A metal film consisting of one or a combination of two or more selected from W, Mo, Ti, and Ni can be used.
;'For; 151 voices In addition, the present invention can be modified and implemented in various ways without departing from the gist.

〔Effect of the invention〕

According to the present invention, spot irradiation with a laser beam is used to form a contact hole in an insulating substrate and/or an interlayer insulating layer, and selective irradiation with a laser beam through a photomask is used to form a pattern on a wiring conductor layer. As a result, it is possible to provide a method for manufacturing a multilayer wiring board with extremely simple steps and excellent mass productivity.

[Brief explanation of the drawing]

FIG. 1 is a process diagram for explaining a method for manufacturing a multilayer wiring board according to an embodiment of the present invention, and FIG. 2 is a diagram for explaining another example of the pattern forming process of a wiring conductor layer in the present invention. It is. 1... Insulating substrate made of thermoplastic resin, 2... First
wiring conductor layer, 3... photomask, 4... laser beam, 5... laser beam, 6... contact hole, 7... second fa distribution conductor layer, 8... photo Mask, 9... Laser light, 10... Adhesive layer, 11... Glabellar insulating layer made of thermoplastic resin, 12... Laser beam, 13... Contact hole, 14... Third Wiring conductor layer, 15... optical lens for pattern reduction. Applicant's agent Patent attorney Shikihiko Suzue Figure 1 (1) Figure 1 (2) Figure 2

Claims (5)

[Claims] (1) A method for manufacturing a multilayer wiring board in which an insulator having contact holes and a wiring conductor layer having a predetermined pattern are alternately laminated, and the wiring conductor film of each layer is electrically connected through the contact hole.
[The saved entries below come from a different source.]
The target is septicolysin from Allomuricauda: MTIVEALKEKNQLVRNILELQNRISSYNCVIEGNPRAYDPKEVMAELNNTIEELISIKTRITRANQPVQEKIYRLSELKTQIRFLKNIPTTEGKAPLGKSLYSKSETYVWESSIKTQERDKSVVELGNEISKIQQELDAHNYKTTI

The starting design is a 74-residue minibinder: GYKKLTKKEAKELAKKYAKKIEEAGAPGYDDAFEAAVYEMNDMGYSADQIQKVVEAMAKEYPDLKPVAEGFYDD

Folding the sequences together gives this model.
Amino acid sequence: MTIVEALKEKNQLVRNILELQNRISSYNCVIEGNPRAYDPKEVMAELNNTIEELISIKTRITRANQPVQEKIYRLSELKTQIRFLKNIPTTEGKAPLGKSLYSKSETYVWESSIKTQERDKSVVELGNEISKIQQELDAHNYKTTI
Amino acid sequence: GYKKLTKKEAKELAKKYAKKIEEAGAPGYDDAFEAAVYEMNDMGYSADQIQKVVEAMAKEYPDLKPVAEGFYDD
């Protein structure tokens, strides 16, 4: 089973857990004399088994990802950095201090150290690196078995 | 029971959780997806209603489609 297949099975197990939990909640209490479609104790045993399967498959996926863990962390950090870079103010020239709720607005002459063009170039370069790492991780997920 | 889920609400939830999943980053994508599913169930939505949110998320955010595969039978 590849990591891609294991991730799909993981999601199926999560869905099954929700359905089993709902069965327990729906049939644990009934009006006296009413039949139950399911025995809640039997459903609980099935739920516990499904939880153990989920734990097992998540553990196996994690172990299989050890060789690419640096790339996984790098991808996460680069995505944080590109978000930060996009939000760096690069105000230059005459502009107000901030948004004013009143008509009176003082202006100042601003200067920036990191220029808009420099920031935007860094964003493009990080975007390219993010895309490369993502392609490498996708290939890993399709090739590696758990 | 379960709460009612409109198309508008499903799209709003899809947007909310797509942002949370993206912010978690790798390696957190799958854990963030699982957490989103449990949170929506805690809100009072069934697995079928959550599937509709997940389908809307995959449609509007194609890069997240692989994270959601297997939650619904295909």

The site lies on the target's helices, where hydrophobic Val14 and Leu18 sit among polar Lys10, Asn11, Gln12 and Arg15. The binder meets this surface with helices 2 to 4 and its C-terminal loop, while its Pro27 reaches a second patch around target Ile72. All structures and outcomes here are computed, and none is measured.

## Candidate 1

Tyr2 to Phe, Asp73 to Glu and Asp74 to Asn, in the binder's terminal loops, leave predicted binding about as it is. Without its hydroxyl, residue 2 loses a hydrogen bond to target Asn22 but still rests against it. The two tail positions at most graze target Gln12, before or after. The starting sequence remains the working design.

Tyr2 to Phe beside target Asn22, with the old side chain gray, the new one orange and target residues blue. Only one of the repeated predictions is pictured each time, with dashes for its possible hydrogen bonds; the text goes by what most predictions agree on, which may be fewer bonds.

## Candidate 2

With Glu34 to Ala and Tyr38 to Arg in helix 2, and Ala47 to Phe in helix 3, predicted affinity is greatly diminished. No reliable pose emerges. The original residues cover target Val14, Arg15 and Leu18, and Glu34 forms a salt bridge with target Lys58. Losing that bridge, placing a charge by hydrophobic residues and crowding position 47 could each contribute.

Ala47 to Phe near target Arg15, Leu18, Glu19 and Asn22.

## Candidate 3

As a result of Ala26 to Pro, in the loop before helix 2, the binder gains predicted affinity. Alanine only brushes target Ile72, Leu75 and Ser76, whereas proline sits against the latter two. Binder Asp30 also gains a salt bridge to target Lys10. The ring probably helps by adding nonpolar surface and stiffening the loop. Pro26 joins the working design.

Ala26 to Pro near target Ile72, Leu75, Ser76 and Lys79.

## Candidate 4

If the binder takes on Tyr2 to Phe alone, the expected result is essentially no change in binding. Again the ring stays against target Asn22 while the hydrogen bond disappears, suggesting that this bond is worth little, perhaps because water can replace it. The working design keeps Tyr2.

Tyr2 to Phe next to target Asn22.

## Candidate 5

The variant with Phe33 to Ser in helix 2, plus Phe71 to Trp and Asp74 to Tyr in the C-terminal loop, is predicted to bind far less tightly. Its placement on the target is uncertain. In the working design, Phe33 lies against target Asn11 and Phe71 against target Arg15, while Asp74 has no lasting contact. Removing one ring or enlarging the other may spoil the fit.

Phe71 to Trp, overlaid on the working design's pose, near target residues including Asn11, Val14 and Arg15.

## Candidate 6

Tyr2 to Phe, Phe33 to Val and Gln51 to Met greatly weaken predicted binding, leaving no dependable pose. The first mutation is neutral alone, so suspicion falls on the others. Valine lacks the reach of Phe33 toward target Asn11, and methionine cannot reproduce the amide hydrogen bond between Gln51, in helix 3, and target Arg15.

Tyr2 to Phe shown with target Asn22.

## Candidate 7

A thermoplastic resin is used as the body, and a contact hole is formed in the insulator made of the thermoplastic resin by irradiation with a laser beam,
Further, the method for manufacturing a multilayer wiring board is characterized in that pattern formation of the wiring conductor layer is performed by selectively irradiating the wiring conductor layer with laser light through a photomask to evaporate and remove unnecessary portions. (2) The method for manufacturing a multilayer wiring board according to claim 1, characterized in that a laser beam including a wavelength in an infrared region is used as a laser beam for forming the contact hole. (3) The method for manufacturing a multilayer wiring board according to claim 1, characterized in that a laser beam having a wavelength in the ultraviolet region is used as the laser beam for patterning the wiring conductor layer. (4) As the conductor wiring layer, Al, Cu, Ag, Au,
One or two selected from Cr, W, Mo, Ti, and Ni
2. The method for manufacturing a multilayer wiring board according to claim 1, characterized in that a metal film consisting of a combination of more than one type is used. (5) The multilayer wiring board according to claim 1, wherein an optical lens for pattern reduction is inserted between the photomask and the wiring conductor layer when forming the pattern of the wiring conductor layer. Production method.